The idea that there are polls suggesting an outcome wildly different from what most political analysts – including many Republican strategists – are saying may not be such a big stretch, Mr. Pitney says. The difference may be in interpretation: It's possible, he says, someone looking at the same numbers might come to a different conclusion.

The answer on who was right, it can be argued, will be known only after the actual votes are cast – but even then, if the Democrats do manage to take over at least the House, Bush's advisers could still say that a week or two earlier, the data pointed in the Republicans' favor.

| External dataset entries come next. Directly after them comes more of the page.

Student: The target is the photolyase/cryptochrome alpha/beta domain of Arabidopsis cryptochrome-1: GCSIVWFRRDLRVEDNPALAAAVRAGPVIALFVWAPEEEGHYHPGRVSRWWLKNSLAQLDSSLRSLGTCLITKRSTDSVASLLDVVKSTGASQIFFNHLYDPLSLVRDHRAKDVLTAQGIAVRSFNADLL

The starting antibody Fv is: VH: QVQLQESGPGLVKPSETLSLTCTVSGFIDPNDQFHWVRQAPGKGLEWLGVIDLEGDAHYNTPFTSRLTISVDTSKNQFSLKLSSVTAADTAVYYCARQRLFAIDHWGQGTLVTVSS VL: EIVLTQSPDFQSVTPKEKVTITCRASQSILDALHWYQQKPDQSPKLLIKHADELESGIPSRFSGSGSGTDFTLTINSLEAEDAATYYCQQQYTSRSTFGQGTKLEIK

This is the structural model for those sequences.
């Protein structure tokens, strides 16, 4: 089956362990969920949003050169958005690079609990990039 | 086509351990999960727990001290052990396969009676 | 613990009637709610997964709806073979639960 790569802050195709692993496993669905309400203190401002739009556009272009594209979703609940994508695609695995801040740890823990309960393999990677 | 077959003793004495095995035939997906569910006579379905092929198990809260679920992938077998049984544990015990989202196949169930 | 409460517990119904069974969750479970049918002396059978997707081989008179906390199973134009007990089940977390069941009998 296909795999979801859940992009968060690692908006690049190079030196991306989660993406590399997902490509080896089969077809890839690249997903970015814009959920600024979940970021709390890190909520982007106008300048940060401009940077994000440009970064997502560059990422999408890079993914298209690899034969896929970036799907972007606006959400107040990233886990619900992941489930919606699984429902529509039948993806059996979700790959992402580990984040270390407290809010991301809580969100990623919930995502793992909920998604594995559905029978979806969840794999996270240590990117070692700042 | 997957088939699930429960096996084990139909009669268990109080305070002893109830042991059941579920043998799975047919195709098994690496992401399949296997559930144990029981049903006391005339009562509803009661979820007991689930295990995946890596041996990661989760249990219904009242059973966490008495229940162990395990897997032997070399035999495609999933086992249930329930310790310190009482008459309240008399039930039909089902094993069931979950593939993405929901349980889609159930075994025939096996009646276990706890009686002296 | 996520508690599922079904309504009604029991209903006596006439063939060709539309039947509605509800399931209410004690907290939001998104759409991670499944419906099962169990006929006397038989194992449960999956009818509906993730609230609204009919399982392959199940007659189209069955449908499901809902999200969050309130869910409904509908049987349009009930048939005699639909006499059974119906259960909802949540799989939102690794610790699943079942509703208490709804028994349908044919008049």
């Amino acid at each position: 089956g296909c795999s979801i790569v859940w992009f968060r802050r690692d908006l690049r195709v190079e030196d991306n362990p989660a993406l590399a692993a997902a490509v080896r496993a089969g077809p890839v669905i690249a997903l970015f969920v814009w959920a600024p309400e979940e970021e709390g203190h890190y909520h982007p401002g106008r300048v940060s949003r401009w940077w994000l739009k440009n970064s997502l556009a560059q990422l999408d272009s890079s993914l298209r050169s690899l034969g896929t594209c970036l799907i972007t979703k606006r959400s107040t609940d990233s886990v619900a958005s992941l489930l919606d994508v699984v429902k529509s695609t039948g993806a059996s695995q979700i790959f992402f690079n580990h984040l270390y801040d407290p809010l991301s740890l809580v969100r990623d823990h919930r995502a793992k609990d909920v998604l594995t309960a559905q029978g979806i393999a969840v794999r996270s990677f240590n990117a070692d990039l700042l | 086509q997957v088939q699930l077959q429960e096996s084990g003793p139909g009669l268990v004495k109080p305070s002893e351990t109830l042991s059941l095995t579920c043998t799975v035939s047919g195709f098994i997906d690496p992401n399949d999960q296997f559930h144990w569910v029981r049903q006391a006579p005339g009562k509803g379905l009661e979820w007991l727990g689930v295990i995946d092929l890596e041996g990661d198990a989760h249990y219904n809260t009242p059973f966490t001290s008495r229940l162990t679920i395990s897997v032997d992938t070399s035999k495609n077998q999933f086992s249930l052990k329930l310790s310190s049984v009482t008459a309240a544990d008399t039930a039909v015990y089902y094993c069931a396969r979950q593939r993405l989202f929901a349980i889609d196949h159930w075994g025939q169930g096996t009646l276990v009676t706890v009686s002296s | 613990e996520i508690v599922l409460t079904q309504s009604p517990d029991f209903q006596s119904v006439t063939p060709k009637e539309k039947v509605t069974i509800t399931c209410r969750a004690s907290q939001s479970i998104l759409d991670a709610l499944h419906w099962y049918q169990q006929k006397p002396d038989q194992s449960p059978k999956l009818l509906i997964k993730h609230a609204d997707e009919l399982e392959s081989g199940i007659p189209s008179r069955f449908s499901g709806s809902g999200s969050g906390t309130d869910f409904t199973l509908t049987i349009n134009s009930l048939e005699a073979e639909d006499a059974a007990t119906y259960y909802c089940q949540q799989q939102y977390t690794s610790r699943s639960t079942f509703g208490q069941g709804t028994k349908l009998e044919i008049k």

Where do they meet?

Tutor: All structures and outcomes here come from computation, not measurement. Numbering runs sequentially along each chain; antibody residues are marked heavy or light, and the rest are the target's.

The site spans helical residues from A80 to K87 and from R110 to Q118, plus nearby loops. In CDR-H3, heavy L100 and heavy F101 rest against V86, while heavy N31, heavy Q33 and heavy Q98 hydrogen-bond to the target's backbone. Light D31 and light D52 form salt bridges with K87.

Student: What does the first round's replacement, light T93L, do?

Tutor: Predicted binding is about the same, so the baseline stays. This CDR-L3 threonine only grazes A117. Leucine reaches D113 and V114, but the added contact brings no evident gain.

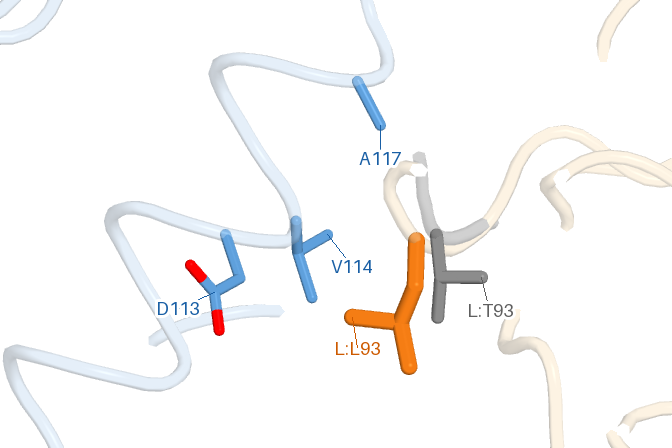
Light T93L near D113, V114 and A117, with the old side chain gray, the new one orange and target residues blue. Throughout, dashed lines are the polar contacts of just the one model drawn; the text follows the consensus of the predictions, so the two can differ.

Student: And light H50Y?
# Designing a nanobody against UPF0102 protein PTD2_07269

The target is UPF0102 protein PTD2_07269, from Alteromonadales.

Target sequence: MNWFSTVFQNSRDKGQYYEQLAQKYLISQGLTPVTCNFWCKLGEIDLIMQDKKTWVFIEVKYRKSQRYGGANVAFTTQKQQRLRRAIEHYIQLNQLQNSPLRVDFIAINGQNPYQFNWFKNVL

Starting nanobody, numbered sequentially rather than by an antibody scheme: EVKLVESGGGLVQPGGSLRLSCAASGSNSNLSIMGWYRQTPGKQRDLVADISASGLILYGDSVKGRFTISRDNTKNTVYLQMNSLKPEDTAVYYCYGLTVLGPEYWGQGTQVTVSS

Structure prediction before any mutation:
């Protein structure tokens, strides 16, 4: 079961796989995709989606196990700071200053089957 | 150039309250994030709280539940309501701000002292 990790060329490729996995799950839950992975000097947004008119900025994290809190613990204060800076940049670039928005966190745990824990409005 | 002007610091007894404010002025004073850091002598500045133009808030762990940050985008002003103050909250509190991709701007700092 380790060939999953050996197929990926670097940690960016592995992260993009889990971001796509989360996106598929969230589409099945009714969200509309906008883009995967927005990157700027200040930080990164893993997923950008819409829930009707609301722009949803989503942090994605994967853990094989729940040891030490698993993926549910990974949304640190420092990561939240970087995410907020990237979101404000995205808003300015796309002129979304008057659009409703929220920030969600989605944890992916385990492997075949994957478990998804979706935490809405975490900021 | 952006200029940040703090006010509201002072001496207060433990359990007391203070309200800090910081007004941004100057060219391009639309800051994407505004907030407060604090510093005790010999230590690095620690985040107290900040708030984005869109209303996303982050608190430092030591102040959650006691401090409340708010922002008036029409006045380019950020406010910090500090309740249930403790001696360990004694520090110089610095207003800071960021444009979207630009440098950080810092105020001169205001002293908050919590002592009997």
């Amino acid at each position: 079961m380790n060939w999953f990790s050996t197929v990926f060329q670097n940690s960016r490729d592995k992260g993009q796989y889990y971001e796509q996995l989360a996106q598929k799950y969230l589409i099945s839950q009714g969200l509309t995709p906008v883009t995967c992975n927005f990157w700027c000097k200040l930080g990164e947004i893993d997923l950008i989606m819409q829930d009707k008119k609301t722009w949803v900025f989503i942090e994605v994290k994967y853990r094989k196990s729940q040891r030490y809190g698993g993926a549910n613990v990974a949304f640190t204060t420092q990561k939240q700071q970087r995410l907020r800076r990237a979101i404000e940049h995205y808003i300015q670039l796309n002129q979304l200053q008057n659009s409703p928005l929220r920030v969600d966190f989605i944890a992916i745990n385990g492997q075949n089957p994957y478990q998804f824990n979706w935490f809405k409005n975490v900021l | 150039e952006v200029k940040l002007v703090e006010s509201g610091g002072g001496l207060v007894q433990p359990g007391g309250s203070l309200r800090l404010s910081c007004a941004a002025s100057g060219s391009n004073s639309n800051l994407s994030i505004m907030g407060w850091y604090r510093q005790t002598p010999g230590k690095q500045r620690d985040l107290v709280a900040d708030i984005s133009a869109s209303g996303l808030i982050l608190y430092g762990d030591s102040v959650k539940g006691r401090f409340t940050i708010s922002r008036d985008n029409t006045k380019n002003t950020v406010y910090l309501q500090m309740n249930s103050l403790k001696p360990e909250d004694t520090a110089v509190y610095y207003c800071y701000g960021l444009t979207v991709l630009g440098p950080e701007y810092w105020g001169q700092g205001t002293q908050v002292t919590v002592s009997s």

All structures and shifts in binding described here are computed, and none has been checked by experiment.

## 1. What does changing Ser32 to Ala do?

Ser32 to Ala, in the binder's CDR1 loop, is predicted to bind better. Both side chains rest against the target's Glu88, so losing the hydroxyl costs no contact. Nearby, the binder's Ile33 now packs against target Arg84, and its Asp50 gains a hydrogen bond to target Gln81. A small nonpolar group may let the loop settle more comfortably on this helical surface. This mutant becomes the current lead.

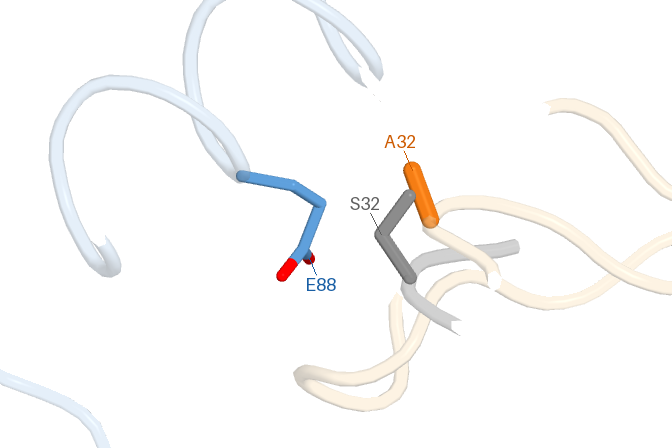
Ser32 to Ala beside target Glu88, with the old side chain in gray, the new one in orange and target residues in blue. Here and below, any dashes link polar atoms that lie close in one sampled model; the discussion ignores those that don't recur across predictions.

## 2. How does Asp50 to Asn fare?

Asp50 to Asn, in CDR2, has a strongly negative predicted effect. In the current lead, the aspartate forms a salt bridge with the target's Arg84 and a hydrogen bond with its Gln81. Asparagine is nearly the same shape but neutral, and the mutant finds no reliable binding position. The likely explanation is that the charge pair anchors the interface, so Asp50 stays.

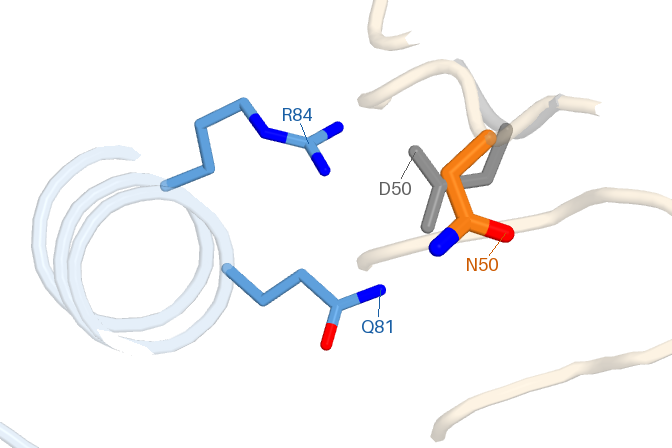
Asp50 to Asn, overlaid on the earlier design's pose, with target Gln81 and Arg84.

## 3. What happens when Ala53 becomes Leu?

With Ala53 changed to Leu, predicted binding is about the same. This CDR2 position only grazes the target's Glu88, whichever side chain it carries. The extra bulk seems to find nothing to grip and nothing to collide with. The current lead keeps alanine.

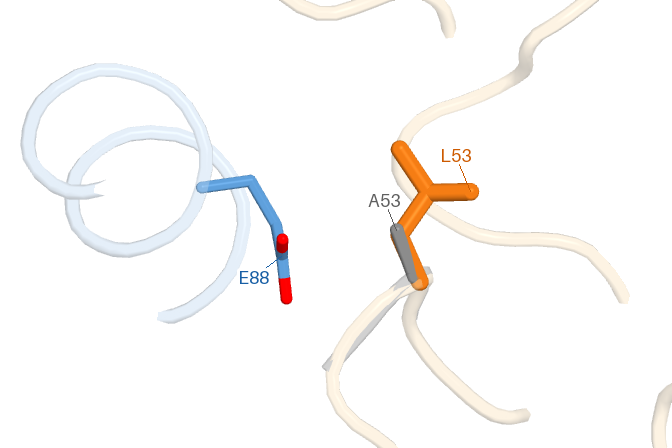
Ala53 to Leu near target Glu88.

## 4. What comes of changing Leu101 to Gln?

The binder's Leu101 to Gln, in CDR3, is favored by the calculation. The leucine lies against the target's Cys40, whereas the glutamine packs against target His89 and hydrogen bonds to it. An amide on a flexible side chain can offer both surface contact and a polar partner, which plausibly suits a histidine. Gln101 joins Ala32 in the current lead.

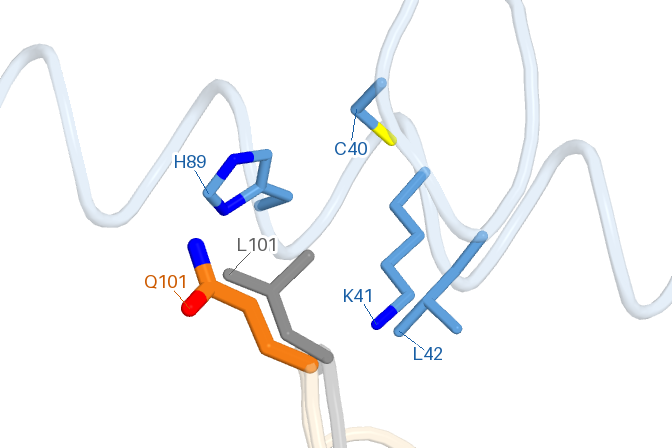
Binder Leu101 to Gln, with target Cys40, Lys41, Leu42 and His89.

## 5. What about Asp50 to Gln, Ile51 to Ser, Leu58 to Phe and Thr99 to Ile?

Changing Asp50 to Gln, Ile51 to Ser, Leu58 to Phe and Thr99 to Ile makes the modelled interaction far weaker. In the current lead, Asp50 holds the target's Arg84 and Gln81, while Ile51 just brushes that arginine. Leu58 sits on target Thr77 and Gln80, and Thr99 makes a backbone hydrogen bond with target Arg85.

Among those who make a living looking at each race with as nonpartisan an eye as possible and predicting the outcome, the Democrats do appear on track to retake control of the House, maybe by just a few seats. In the 435-seat House, the Democrats need to make a net gain of just 15 seats. As of Oct. 30, one such prognosticator, Charlie Cook, sees "no ebb in the wave" favoring the Democrats and predicts that, barring a dramatic event, the GOP will lose at least 20 to 35 seats in the House and at least four in the Senate, with "five or six most likely." For the Democrats to retake the 100-seat Senate, a bigger leap than retaking the House, they need a net gain of six seats.

Stuart Rothenberg, another nonpartisan handicapper, projects Democratic gains in the House of 18 to 28 seats – or more. For the Senate, he projects Democratic gains of four to seven seats. Larry Sabato, political scientist at the University of Virginia, Charlottesville, says the Democrats will gain well more than the 15 seats needed for the House and is on the edge of taking over the Senate.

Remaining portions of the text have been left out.